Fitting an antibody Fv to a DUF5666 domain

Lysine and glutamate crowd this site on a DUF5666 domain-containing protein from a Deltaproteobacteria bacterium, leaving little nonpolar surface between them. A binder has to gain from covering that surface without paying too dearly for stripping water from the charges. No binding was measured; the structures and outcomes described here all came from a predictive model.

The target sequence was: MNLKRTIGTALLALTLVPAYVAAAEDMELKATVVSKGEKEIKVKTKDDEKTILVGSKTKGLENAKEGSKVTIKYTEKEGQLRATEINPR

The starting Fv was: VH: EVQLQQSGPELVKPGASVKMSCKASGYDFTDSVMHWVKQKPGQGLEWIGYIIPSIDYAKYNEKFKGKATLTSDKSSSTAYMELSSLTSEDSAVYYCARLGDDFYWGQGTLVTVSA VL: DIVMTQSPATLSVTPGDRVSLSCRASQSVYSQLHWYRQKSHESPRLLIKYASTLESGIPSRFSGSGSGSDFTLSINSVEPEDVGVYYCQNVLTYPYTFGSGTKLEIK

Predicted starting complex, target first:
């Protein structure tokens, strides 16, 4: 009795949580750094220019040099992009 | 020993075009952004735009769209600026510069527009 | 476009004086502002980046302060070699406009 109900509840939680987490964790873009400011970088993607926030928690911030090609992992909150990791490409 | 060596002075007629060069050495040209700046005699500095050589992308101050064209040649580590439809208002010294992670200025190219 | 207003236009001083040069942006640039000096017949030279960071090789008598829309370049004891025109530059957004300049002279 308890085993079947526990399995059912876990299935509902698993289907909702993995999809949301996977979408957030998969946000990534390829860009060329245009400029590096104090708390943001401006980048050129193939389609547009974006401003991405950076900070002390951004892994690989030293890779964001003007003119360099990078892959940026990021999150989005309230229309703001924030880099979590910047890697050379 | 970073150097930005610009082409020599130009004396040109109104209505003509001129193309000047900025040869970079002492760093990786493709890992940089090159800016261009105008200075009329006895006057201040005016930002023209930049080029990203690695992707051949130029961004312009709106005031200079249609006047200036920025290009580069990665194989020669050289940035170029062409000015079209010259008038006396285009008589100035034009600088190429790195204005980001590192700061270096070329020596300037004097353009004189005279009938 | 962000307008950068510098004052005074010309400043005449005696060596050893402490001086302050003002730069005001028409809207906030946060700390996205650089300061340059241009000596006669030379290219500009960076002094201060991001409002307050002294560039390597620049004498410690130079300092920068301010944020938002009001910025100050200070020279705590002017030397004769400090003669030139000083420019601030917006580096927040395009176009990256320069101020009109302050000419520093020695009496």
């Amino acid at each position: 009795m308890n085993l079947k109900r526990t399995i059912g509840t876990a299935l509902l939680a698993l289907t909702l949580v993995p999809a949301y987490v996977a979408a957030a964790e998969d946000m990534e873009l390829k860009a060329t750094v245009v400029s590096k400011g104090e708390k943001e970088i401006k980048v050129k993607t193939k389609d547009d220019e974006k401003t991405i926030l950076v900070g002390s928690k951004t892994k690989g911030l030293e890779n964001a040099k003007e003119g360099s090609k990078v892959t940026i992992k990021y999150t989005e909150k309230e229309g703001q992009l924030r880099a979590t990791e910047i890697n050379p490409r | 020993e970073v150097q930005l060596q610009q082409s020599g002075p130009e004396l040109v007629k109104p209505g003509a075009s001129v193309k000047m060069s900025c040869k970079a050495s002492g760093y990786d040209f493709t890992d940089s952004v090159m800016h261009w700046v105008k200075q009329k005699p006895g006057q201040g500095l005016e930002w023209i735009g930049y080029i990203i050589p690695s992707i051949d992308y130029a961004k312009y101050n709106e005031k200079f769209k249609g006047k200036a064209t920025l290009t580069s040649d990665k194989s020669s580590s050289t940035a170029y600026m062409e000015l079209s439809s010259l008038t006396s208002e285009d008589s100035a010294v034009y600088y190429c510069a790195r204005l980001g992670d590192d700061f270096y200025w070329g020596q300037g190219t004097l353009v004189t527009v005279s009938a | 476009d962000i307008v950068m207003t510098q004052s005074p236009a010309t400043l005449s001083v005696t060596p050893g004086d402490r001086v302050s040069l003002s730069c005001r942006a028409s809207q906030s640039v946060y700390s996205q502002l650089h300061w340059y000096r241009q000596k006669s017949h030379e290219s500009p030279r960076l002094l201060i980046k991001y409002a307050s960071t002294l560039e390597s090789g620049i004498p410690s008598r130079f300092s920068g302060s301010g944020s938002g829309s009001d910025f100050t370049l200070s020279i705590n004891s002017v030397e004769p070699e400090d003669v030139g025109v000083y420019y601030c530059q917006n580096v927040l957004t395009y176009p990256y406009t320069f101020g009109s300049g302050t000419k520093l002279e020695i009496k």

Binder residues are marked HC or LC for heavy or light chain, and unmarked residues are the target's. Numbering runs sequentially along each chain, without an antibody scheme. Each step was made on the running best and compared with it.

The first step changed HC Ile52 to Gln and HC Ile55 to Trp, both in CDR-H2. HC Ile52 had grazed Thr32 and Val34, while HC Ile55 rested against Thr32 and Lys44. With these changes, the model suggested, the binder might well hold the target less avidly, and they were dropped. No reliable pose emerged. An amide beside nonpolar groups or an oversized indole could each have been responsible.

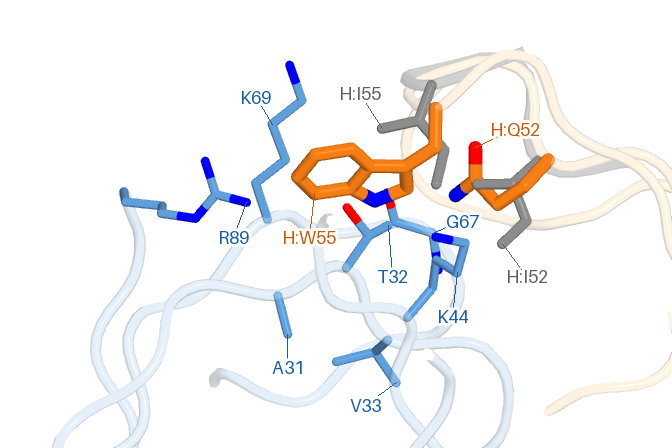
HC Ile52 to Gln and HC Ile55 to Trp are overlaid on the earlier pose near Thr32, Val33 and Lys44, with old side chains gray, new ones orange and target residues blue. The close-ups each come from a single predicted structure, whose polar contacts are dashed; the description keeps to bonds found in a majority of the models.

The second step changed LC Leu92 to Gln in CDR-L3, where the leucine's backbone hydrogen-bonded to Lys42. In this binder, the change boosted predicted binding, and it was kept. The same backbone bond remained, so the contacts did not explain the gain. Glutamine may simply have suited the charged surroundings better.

......

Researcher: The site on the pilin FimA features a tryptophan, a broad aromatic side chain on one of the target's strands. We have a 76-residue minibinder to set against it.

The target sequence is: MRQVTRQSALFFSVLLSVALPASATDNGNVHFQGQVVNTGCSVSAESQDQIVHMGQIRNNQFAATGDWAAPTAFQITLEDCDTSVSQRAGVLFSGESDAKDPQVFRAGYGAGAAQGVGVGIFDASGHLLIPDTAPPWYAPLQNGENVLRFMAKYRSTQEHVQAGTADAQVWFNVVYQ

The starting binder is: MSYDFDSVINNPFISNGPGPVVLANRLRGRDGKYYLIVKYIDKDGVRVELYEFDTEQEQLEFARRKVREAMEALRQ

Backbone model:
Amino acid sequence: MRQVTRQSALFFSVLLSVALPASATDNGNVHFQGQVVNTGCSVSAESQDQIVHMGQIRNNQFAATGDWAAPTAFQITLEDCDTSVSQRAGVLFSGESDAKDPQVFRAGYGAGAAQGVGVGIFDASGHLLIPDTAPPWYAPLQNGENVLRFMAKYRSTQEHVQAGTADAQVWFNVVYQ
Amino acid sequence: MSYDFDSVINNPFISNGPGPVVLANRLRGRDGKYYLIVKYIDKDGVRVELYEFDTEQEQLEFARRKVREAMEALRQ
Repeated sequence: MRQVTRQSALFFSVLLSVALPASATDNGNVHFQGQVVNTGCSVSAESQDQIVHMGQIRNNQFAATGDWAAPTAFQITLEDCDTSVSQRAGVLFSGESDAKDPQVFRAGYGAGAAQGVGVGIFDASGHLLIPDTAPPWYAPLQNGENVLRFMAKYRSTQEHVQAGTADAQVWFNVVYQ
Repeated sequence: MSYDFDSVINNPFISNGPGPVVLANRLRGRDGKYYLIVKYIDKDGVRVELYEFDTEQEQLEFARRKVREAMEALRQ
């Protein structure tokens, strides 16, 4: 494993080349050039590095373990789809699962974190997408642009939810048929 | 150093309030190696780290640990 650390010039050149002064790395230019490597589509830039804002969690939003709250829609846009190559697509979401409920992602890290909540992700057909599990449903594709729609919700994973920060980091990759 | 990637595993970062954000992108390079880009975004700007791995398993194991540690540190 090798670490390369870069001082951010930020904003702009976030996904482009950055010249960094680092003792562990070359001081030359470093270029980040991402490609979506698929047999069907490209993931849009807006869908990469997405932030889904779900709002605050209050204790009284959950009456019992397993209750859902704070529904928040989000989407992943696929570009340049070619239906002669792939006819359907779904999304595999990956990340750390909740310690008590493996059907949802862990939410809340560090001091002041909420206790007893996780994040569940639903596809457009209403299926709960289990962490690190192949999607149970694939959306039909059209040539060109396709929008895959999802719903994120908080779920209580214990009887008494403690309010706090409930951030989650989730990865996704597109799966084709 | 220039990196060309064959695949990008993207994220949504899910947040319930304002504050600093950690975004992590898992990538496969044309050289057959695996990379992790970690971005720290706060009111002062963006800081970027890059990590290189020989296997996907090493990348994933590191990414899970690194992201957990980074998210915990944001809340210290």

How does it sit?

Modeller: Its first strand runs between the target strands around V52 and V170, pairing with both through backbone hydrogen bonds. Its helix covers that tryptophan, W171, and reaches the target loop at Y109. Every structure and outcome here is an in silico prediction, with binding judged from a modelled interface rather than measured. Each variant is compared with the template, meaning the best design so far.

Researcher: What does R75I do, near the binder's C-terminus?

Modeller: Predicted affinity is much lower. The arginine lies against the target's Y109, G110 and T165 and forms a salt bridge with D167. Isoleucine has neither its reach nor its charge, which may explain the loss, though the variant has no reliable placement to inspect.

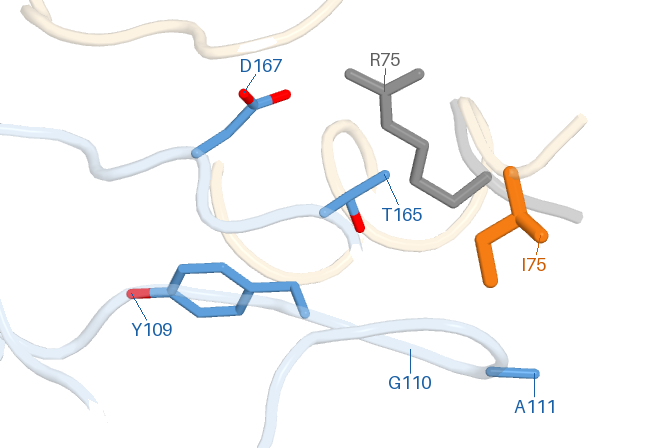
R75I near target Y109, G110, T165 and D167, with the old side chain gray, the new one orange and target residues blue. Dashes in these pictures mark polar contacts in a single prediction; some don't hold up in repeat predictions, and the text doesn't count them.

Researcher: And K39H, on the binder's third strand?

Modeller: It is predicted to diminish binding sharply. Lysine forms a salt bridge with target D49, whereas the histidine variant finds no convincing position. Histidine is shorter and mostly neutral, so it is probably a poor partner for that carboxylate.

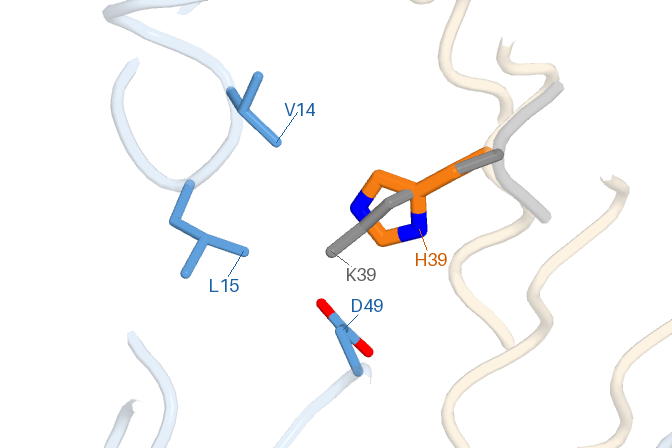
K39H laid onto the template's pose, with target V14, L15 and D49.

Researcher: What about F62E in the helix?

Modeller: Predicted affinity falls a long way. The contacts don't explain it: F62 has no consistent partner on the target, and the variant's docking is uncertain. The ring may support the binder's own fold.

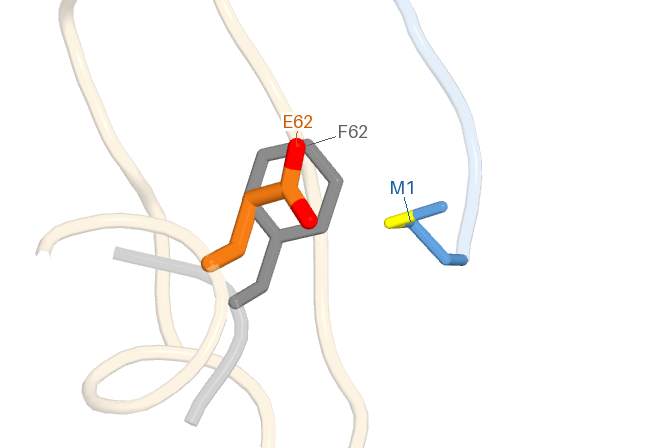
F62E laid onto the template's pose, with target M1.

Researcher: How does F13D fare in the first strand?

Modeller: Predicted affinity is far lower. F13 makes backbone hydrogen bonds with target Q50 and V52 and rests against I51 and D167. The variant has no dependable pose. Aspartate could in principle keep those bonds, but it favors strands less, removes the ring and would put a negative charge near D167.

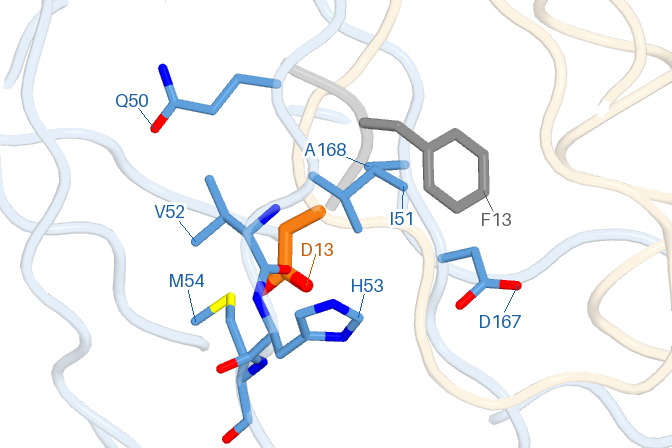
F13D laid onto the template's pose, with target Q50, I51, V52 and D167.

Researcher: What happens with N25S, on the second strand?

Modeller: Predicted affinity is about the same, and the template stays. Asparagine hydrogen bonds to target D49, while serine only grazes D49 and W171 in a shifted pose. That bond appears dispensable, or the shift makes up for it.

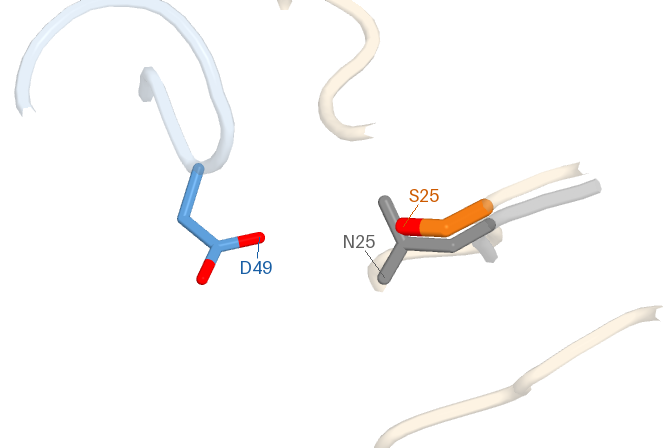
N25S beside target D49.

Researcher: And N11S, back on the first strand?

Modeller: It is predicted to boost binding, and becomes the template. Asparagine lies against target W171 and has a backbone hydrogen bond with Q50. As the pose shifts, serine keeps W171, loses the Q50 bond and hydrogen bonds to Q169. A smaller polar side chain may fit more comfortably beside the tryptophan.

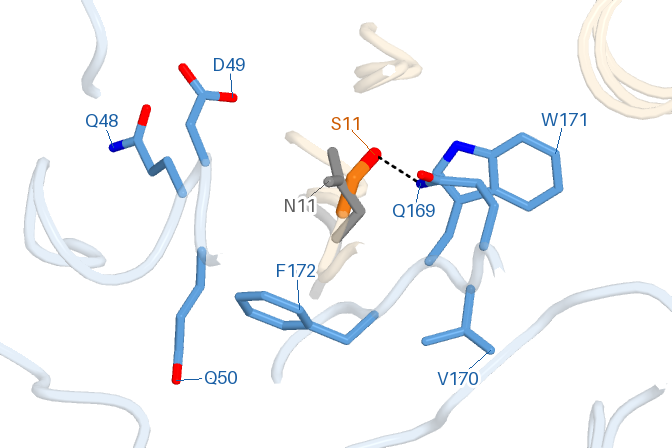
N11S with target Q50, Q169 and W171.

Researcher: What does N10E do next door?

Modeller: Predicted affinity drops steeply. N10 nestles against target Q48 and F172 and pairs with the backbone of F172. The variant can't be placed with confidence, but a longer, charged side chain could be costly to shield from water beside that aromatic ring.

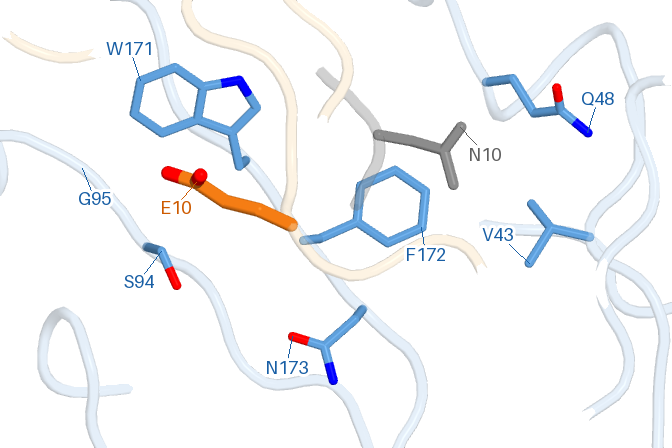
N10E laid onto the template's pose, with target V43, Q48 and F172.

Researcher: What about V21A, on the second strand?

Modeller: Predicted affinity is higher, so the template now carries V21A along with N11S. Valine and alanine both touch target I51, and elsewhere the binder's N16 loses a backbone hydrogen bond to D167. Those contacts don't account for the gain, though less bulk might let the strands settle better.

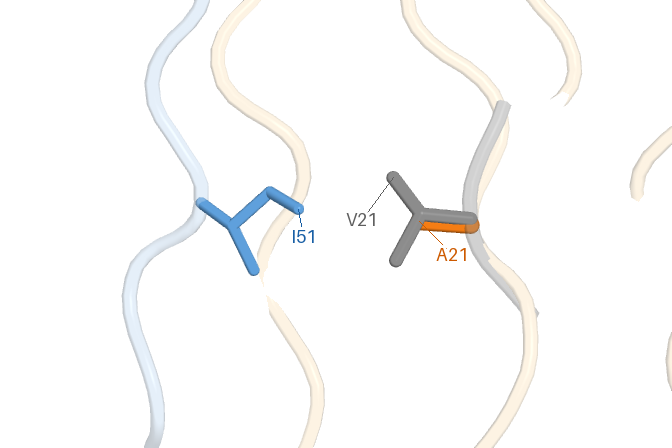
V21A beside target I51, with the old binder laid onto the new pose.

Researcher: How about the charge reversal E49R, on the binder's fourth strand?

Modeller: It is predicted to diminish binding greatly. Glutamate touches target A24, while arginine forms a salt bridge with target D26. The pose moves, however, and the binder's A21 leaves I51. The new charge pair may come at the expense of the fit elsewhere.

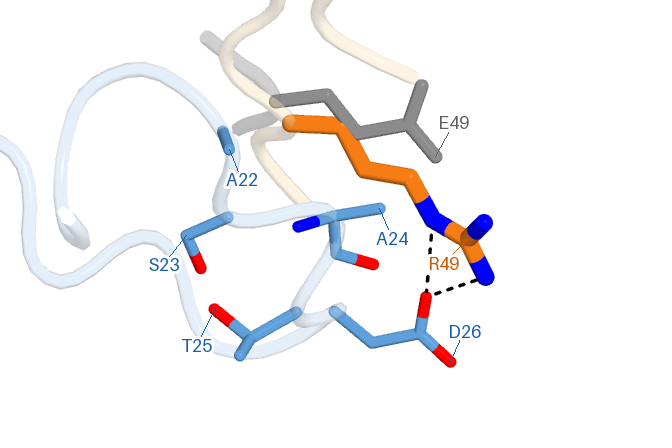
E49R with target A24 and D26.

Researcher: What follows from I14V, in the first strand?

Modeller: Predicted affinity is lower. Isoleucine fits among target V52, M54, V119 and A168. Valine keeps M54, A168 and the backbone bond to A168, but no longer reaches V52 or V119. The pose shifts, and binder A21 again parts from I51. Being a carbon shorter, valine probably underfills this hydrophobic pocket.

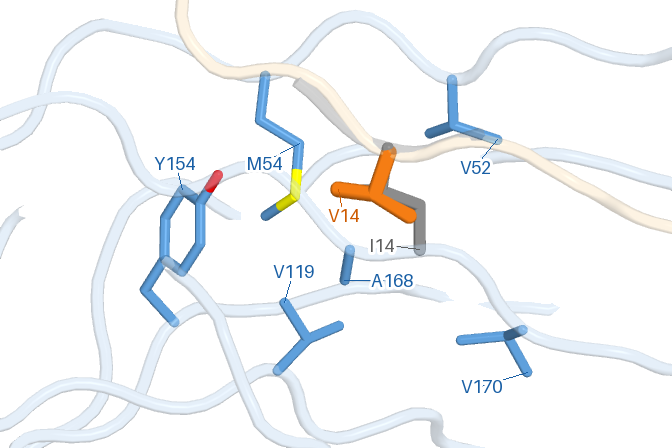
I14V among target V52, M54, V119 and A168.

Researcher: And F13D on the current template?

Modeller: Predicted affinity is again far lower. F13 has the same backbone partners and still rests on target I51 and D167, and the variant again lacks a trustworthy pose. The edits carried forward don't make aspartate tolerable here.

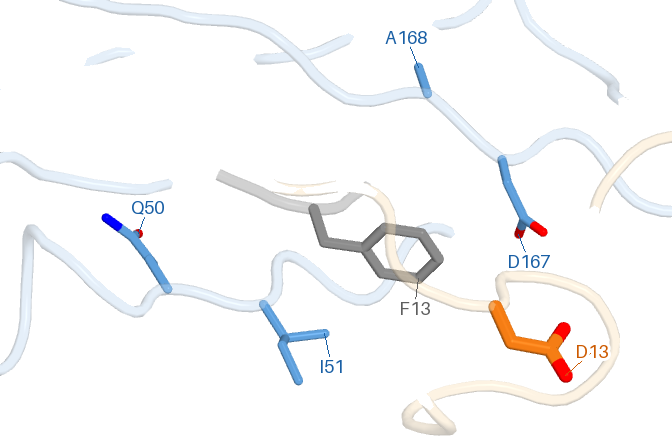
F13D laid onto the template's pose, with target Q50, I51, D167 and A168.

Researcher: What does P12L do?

......

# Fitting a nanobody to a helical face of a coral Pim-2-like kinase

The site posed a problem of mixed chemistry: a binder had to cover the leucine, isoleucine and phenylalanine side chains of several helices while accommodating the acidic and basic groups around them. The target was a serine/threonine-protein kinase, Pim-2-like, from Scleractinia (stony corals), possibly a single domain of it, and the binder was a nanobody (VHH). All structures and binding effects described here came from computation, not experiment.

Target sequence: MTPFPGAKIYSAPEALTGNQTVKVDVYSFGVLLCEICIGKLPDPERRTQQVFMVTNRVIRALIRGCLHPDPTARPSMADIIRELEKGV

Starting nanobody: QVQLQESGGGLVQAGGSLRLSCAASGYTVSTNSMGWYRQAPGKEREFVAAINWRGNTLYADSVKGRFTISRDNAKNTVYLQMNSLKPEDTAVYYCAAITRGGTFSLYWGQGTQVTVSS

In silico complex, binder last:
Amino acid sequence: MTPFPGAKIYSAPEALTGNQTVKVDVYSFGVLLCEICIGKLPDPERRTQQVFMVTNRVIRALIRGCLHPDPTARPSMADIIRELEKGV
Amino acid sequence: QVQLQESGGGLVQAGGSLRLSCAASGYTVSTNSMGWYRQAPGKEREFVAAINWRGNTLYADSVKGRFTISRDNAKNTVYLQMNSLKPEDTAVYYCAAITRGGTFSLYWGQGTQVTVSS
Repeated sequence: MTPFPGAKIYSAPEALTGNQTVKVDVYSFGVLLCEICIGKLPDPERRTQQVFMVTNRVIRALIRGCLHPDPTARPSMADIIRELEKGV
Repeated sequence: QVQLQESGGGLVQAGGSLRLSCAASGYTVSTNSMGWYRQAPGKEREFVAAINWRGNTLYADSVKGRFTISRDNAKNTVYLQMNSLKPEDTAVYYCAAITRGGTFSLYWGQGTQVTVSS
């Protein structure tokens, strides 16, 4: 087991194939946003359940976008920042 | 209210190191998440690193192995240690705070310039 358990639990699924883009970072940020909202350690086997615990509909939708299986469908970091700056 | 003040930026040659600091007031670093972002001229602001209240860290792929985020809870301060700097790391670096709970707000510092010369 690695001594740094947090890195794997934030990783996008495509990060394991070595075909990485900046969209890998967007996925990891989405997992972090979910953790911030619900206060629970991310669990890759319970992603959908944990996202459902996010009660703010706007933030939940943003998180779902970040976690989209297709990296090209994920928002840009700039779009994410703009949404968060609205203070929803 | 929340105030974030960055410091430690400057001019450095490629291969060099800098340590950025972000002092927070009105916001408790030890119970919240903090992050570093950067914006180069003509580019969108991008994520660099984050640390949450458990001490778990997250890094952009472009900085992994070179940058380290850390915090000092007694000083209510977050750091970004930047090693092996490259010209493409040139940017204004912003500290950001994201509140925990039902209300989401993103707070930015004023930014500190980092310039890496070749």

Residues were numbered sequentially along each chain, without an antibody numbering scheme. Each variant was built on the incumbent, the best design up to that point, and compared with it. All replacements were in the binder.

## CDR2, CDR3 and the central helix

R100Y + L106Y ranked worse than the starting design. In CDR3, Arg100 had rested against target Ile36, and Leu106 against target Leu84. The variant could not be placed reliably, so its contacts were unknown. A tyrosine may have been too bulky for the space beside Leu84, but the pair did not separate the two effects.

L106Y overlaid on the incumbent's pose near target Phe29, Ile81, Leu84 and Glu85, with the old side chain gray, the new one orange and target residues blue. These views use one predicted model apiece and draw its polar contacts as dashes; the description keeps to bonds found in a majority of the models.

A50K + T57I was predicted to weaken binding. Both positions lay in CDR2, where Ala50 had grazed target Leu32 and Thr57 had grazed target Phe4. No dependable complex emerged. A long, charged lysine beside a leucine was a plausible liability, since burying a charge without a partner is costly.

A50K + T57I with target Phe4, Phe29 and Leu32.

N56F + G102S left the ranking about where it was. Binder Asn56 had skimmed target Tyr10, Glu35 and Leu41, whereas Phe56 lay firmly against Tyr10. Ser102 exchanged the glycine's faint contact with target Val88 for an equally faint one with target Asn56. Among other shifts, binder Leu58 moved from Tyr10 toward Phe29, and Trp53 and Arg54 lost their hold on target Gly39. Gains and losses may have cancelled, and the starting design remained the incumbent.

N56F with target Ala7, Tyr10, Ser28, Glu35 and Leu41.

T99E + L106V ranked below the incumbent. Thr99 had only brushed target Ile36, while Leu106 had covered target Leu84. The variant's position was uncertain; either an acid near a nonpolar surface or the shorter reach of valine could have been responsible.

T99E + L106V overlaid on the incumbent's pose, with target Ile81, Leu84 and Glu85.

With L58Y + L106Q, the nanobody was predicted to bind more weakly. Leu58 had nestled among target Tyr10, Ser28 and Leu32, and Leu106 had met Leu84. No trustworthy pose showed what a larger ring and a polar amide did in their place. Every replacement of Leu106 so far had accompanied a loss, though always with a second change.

......

What is needed is every line from the data above that includes the string "MSYDFDSVINNPFISNGPGPVVLANRLRGRDGKYYLIVKYIDKDGVRVELYEFDTEQEQLEFARRKVREAMEALRQ", copied out.

The starting binder is: MSYDFDSVINNPFISNGPGPVVLANRLRGRDGKYYLIVKYIDKDGVRVELYEFDTEQEQLEFARRKVREAMEALRQ
Amino acid sequence: MSYDFDSVINNPFISNGPGPVVLANRLRGRDGKYYLIVKYIDKDGVRVELYEFDTEQEQLEFARRKVREAMEALRQ
Repeated sequence: MSYDFDSVINNPFISNGPGPVVLANRLRGRDGKYYLIVKYIDKDGVRVELYEFDTEQEQLEFARRKVREAMEALRQ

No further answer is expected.